8. Apparently we aren’t the only ones to break things.

So, our first shakedown cruise was a success. Everyone survived. We didn’t cause a massive catastrophe on the Interstate by losing the trailer and sending it careening in reverse through five lanes of Vacaville traffic. But we noted a few problems with our brand new trailer:

  • The awning didn’t retract right
  • The door didn’t seem inclined to stay latched
  • The screen on the screen-door actually came loose before we even drove anywhere
  • The dinette blind wouldn’t stay up, figuring a permanently drawn state to be preferable
  • The curtain of the top bunk came loose immediately

So we naturally figured that we should have these matters addressed before a longer ten-day trip to come.

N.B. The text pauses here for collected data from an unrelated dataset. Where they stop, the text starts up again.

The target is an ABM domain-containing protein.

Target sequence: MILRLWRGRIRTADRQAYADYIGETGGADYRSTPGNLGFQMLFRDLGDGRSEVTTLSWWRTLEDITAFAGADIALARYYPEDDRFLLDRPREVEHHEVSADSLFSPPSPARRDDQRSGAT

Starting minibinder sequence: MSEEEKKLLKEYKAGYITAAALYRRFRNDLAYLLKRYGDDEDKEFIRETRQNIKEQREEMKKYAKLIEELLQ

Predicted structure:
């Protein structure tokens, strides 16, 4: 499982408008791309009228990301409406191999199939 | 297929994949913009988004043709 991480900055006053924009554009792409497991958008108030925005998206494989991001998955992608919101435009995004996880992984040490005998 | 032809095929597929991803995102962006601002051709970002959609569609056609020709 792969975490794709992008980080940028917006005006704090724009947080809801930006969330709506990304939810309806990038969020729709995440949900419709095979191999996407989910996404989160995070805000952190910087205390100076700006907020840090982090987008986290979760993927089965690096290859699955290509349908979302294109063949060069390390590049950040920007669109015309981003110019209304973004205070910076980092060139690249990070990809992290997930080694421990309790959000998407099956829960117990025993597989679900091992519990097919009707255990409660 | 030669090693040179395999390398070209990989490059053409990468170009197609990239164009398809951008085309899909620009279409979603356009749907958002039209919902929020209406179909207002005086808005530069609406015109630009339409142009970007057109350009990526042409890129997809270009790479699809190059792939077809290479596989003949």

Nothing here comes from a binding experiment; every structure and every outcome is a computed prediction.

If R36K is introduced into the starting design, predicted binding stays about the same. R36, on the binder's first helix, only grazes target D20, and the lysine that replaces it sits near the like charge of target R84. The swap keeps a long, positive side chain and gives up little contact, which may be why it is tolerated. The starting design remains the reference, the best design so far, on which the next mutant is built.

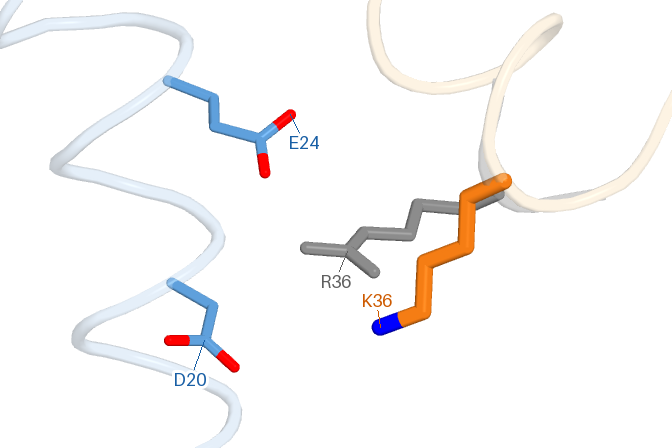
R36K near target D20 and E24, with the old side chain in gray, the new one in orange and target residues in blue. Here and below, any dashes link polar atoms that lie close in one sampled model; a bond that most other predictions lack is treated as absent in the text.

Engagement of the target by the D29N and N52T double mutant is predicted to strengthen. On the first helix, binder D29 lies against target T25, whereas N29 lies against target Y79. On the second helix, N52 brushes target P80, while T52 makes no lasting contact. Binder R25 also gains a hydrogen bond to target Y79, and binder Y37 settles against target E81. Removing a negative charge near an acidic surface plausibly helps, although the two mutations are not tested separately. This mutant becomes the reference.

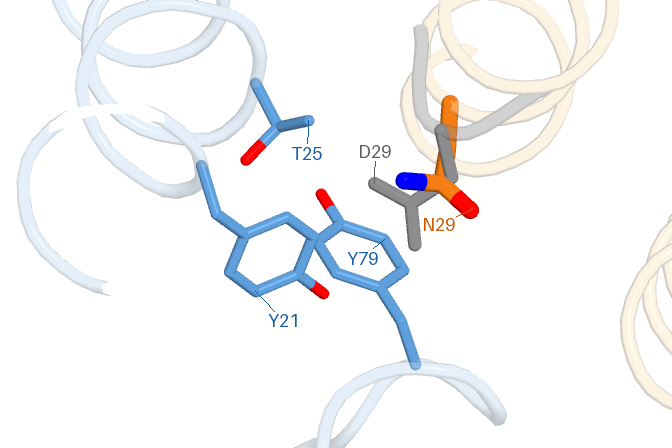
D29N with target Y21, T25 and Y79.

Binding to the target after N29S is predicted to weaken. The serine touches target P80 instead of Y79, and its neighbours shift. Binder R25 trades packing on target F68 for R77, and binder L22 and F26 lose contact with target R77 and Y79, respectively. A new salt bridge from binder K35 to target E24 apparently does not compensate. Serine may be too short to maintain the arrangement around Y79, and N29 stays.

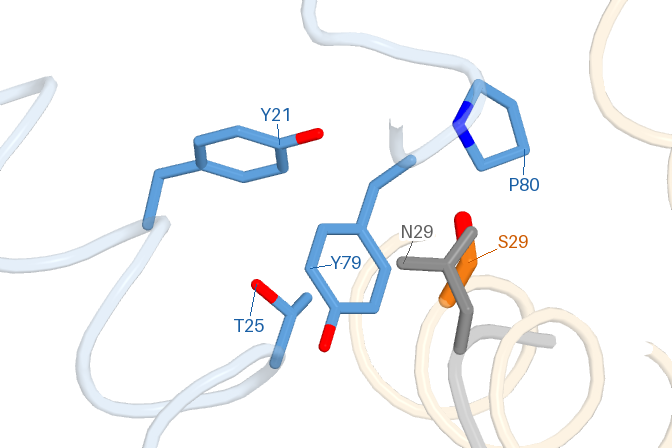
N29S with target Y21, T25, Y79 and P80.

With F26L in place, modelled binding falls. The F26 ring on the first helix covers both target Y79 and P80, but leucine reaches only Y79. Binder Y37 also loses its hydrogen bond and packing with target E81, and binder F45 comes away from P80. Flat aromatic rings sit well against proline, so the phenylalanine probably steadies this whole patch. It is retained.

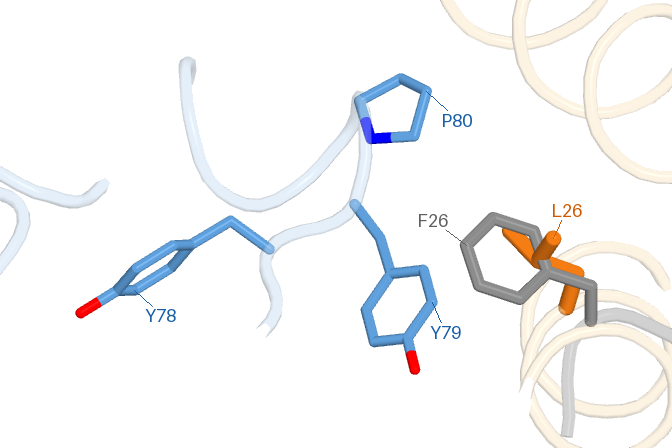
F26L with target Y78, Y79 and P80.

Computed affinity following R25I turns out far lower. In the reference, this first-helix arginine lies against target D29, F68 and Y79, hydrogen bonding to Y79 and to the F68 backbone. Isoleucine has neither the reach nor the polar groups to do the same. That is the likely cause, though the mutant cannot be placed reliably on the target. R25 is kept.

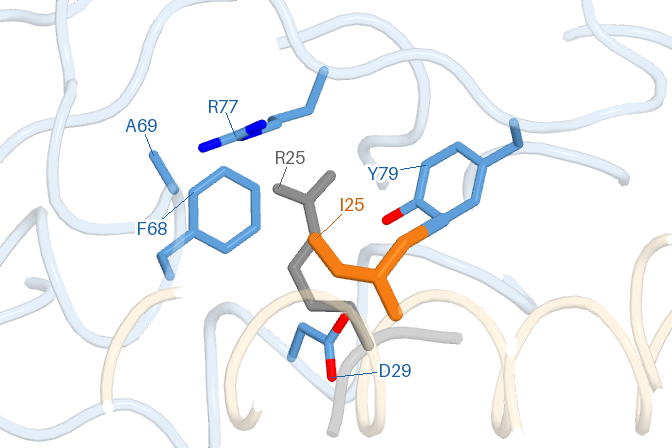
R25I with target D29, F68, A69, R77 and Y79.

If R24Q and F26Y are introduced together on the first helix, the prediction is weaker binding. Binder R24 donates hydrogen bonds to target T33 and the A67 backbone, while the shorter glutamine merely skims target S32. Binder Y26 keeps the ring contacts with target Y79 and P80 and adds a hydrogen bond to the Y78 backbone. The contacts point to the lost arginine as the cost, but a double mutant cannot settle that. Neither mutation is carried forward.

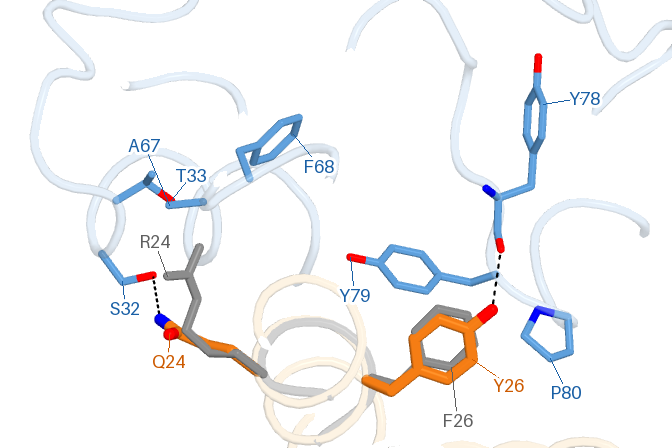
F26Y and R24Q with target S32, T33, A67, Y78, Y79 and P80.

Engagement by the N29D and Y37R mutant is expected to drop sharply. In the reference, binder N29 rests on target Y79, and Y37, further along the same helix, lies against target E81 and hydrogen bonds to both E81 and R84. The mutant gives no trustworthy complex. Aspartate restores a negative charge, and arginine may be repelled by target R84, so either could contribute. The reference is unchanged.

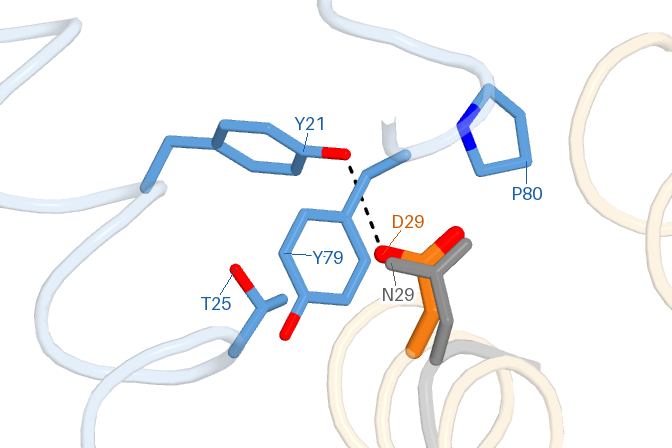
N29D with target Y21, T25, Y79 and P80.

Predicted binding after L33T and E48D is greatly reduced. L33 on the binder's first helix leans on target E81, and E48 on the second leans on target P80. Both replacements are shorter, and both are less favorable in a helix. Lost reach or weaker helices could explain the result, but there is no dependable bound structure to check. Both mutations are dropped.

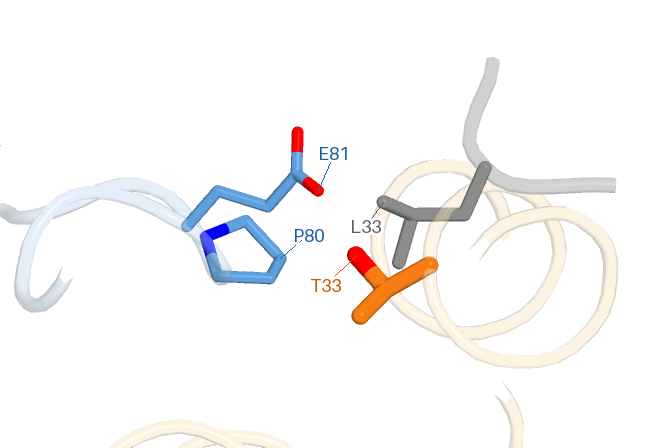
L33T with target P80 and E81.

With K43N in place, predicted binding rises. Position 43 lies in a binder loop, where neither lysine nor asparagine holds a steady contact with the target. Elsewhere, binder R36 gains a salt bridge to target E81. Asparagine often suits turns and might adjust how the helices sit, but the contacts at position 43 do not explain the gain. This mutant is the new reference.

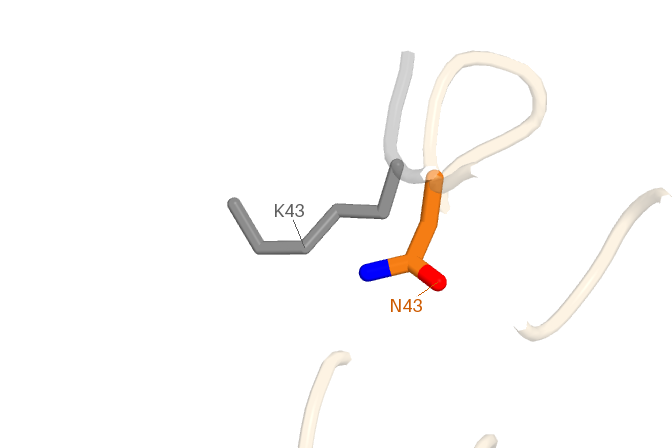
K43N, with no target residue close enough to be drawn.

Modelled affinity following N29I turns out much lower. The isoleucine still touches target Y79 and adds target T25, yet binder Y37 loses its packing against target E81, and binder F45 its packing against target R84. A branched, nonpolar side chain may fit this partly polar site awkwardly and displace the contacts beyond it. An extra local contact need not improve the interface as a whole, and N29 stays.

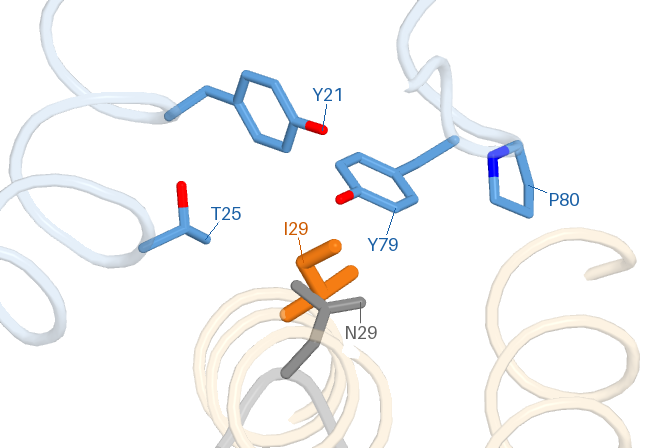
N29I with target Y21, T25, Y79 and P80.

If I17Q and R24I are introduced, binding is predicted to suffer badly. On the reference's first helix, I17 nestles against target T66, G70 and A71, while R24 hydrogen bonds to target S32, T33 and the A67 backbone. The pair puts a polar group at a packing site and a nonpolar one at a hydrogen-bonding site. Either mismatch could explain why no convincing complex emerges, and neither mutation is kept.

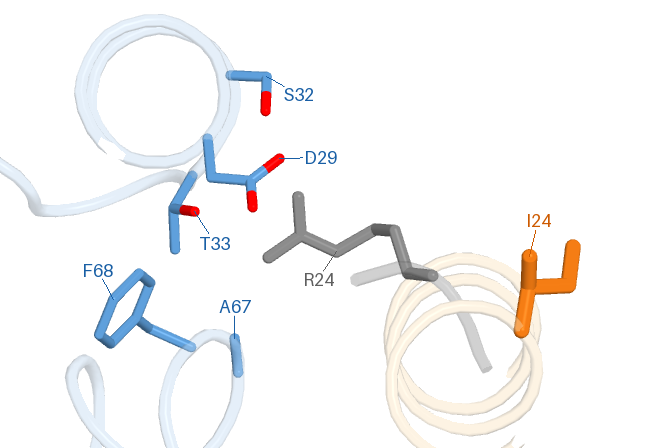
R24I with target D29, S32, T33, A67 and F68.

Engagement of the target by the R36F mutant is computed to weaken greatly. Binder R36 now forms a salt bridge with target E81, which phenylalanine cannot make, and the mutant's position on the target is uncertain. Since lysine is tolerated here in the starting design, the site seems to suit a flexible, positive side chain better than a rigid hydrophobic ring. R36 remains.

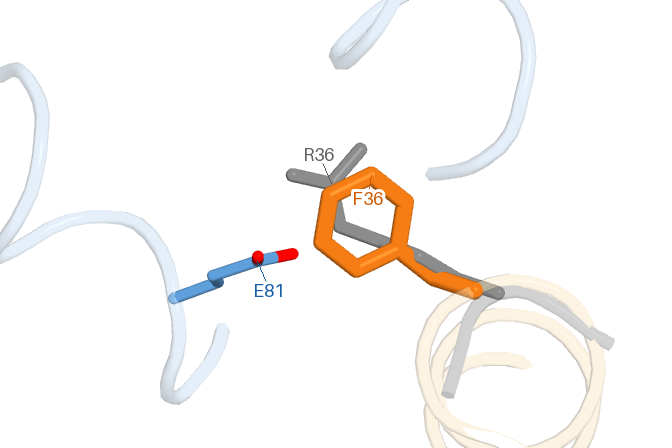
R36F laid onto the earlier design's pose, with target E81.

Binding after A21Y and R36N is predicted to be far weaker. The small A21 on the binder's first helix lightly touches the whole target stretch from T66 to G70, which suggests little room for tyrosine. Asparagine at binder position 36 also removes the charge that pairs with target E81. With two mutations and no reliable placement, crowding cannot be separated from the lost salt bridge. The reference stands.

I called our dealership as we were driving home on a Sunday, but the service department was closed.

So I called again on a Monday, and was told I might have to leave a message, as they were understaffed and “Mondays are crazy.” The implication being that lots of people go barging around with RVs and Travel Trailers over the weekend and then need repairs come Monday morning.

Given our current level of political and medical common sense, this checks out.

So I left a message, and it took six hours for a call back. And the earliest service appointment available is … September 8th.

Because apparently they had let go a bunch of technicians because of the pandemic. And they haven’t hired them back yet. And yet they can still sell $20k trailers with defects.

Oh well. It’s good to know we aren’t the only ones learning how to use trailers properly.

1Snazzy video, right? What it doesn’t tell you is that after your shakedown cruise reveals minor problems like the door not wanting to close or an awning that pops off the rail when you retract it, you won’t be able to get a service appointment for a month, because reasons.